TASK:
Find the line with "The next change" in the records below. Output exactly from there until after the line with "S54A next to target S83.", without pictures.

========================

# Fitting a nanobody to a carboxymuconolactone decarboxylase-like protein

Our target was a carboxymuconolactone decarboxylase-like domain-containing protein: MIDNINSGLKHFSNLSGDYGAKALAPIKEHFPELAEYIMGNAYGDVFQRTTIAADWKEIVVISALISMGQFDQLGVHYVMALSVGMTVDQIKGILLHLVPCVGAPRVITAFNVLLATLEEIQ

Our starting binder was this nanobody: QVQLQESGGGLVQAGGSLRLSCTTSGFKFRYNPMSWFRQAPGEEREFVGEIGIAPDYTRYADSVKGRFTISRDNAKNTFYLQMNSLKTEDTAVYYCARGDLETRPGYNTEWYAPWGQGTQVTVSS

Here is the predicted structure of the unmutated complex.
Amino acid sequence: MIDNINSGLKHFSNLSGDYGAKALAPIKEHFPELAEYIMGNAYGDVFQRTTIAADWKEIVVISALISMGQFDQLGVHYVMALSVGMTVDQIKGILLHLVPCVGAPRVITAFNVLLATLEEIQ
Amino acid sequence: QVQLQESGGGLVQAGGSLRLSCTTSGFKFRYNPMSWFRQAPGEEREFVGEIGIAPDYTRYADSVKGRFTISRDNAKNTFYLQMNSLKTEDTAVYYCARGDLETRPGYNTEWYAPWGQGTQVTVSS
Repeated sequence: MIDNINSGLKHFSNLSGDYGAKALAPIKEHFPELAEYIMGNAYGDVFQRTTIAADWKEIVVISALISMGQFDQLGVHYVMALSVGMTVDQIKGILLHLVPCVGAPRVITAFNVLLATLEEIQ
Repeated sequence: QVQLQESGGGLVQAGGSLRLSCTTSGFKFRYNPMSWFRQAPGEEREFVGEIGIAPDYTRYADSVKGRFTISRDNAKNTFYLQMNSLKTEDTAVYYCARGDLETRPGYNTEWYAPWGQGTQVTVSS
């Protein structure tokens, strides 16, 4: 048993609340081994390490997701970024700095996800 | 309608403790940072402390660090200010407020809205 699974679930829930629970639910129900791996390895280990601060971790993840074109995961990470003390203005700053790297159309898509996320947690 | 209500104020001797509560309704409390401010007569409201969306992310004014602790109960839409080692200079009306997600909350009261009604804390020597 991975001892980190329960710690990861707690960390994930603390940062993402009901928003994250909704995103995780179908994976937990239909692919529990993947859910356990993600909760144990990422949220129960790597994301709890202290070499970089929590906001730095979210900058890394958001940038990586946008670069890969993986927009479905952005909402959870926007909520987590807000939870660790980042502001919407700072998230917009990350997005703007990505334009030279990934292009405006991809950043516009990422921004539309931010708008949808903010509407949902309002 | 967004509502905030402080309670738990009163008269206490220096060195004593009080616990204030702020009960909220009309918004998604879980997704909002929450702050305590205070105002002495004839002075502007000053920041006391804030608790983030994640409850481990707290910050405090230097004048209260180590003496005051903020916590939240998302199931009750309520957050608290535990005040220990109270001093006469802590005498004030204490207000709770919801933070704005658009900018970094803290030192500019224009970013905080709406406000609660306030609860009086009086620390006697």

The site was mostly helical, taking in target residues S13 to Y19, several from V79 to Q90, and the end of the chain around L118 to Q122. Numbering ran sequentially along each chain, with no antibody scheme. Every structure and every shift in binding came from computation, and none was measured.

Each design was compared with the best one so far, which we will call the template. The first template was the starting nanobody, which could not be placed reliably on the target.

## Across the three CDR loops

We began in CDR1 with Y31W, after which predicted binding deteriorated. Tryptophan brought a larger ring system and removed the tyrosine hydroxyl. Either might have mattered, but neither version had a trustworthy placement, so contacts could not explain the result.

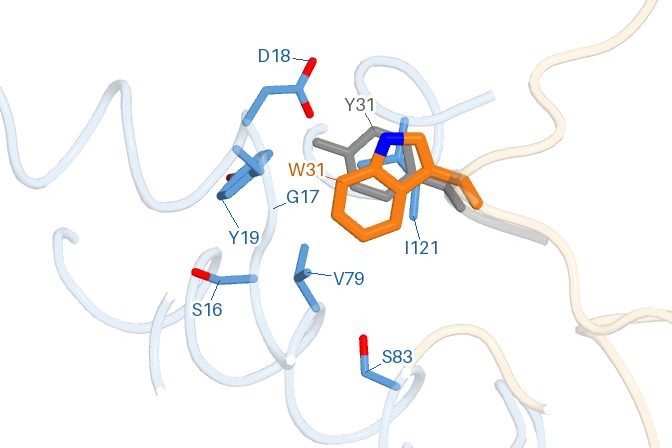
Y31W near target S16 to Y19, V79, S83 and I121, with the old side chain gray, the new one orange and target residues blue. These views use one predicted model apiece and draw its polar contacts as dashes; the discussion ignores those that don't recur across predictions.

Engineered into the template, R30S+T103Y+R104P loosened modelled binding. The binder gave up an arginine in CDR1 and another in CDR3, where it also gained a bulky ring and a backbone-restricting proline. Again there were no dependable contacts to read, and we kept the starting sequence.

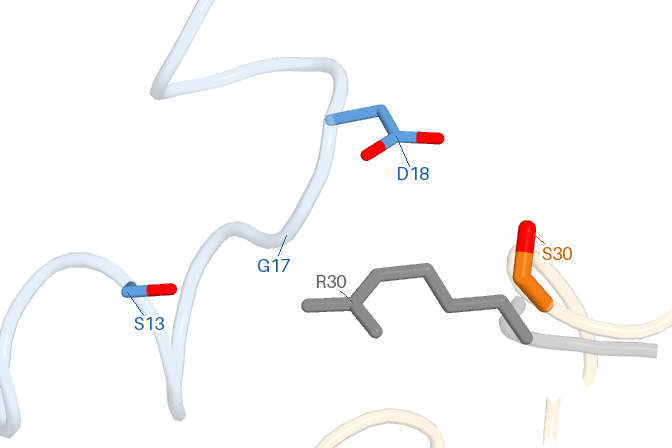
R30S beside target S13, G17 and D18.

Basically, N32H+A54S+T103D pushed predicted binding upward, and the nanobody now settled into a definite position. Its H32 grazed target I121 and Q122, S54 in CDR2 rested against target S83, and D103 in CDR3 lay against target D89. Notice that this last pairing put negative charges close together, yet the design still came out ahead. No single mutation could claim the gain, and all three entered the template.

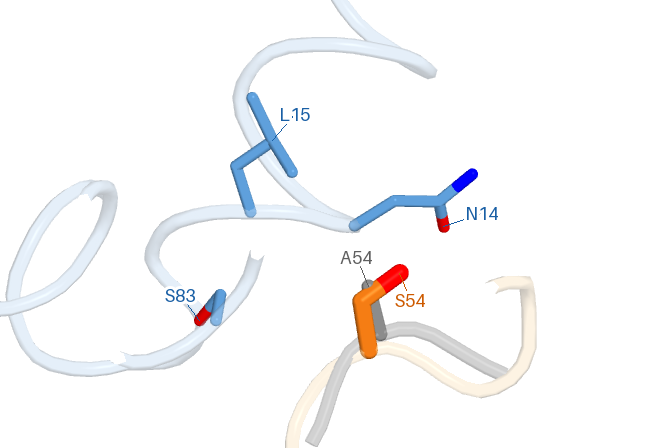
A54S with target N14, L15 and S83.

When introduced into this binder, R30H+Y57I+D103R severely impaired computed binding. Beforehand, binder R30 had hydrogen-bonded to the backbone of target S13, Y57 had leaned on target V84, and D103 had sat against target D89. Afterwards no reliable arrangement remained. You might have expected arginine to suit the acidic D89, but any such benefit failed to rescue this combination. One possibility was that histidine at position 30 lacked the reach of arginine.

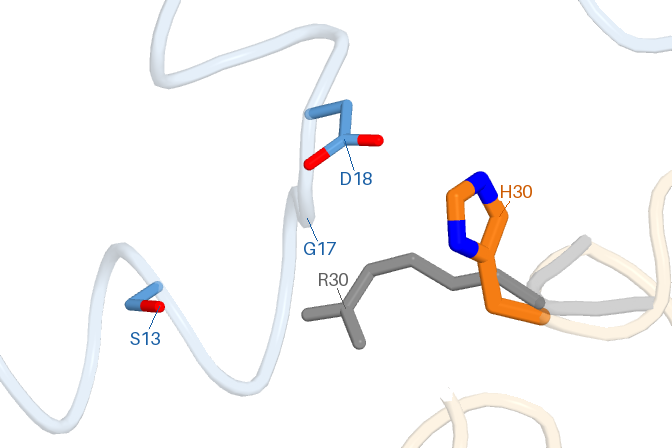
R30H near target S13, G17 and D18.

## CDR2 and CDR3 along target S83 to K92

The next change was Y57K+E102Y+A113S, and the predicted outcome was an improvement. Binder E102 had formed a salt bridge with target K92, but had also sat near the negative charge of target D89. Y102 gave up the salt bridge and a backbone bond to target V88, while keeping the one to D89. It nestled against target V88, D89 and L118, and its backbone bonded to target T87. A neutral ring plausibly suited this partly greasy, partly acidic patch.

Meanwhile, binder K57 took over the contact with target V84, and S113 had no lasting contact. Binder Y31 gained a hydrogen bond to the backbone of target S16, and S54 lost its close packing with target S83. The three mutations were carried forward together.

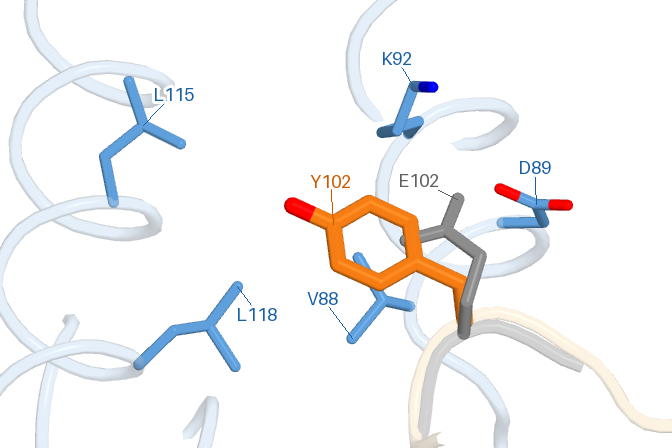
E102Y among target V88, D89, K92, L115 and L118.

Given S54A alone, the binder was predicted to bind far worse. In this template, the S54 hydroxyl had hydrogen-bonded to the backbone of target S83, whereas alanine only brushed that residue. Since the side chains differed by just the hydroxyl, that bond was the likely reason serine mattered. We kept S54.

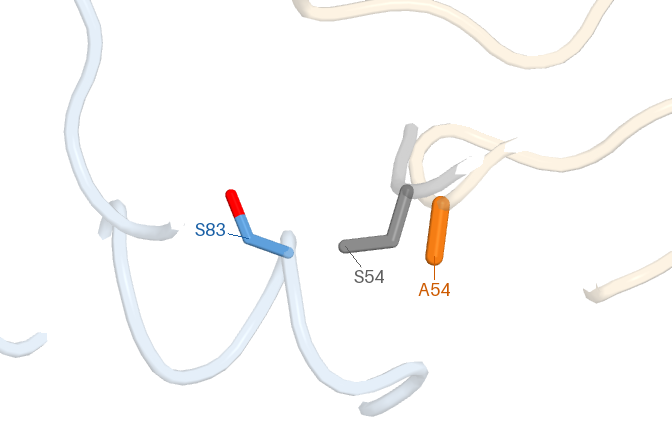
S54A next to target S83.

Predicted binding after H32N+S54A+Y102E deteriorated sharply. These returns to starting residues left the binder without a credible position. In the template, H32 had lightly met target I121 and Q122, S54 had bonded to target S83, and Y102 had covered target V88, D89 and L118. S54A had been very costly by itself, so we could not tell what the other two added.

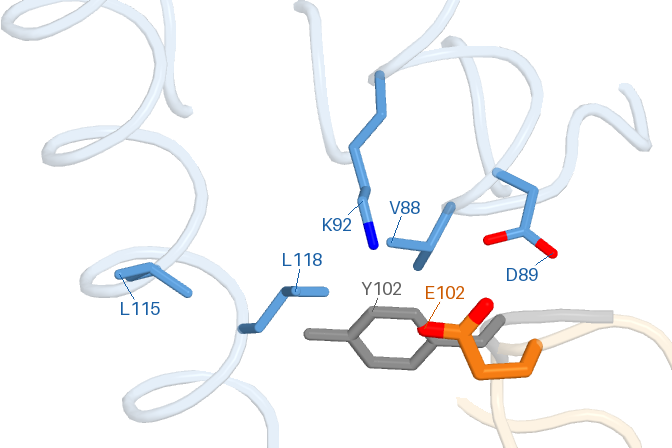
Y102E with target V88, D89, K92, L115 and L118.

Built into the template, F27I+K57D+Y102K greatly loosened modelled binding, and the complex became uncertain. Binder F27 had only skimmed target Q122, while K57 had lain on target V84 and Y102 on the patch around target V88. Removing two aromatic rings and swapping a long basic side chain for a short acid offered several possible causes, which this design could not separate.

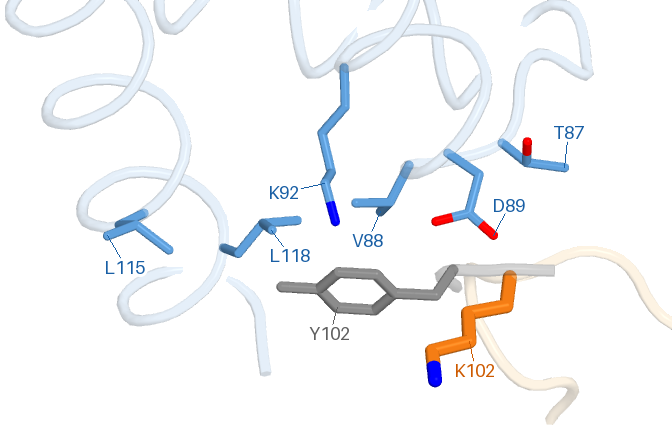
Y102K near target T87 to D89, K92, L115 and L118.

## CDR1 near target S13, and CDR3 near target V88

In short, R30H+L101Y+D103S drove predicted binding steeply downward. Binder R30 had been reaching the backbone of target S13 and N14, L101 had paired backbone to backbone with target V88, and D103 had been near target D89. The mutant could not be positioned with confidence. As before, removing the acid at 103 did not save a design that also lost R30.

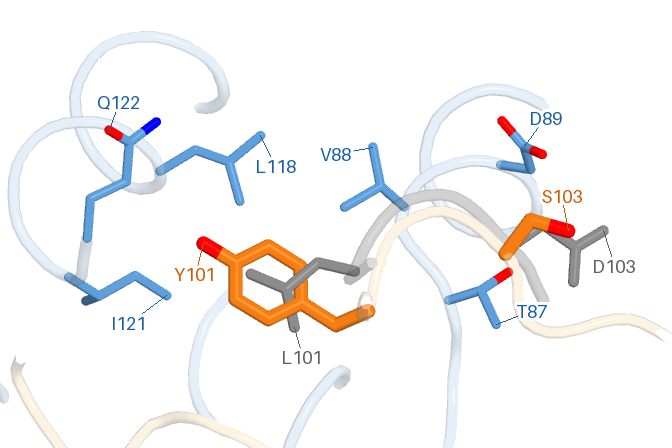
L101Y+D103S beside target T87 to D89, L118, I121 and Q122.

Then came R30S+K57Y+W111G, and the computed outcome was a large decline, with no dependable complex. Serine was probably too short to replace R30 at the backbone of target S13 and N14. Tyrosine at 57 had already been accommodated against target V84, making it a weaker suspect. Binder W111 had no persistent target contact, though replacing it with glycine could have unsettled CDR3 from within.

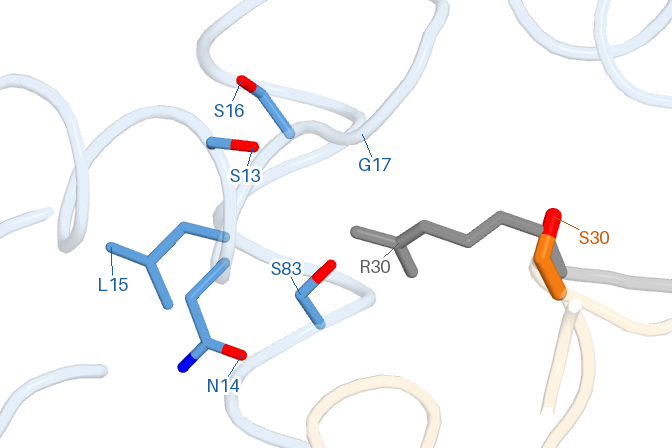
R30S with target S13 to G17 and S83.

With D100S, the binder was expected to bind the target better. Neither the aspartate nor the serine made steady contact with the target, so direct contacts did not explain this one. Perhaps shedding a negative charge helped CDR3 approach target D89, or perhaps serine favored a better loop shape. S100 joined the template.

========================

FINISHED TASK:
The next change was Y57K+E102Y+A113S, and the predicted outcome was an improvement. Binder E102 had formed a salt bridge with target K92, but had also sat near the negative charge of target D89. Y102 gave up the salt bridge and a backbone bond to target V88, while keeping the one to D89. It nestled against target V88, D89 and L118, and its backbone bonded to target T87. A neutral ring plausibly suited this partly greasy, partly acidic patch.

Meanwhile, binder K57 took over the contact with target V84, and S113 had no lasting contact. Binder Y31 gained a hydrogen bond to the backbone of target S16, and S54 lost its close packing with target S83. The three mutations were carried forward together.

E102Y among target V88, D89, K92, L115 and L118.

Given S54A alone, the binder was predicted to bind far worse. In this template, the S54 hydroxyl had hydrogen-bonded to the backbone of target S83, whereas alanine only brushed that residue. Since the side chains differed by just the hydroxyl, that bond was the likely reason serine mattered. We kept S54.

S54A next to target S83.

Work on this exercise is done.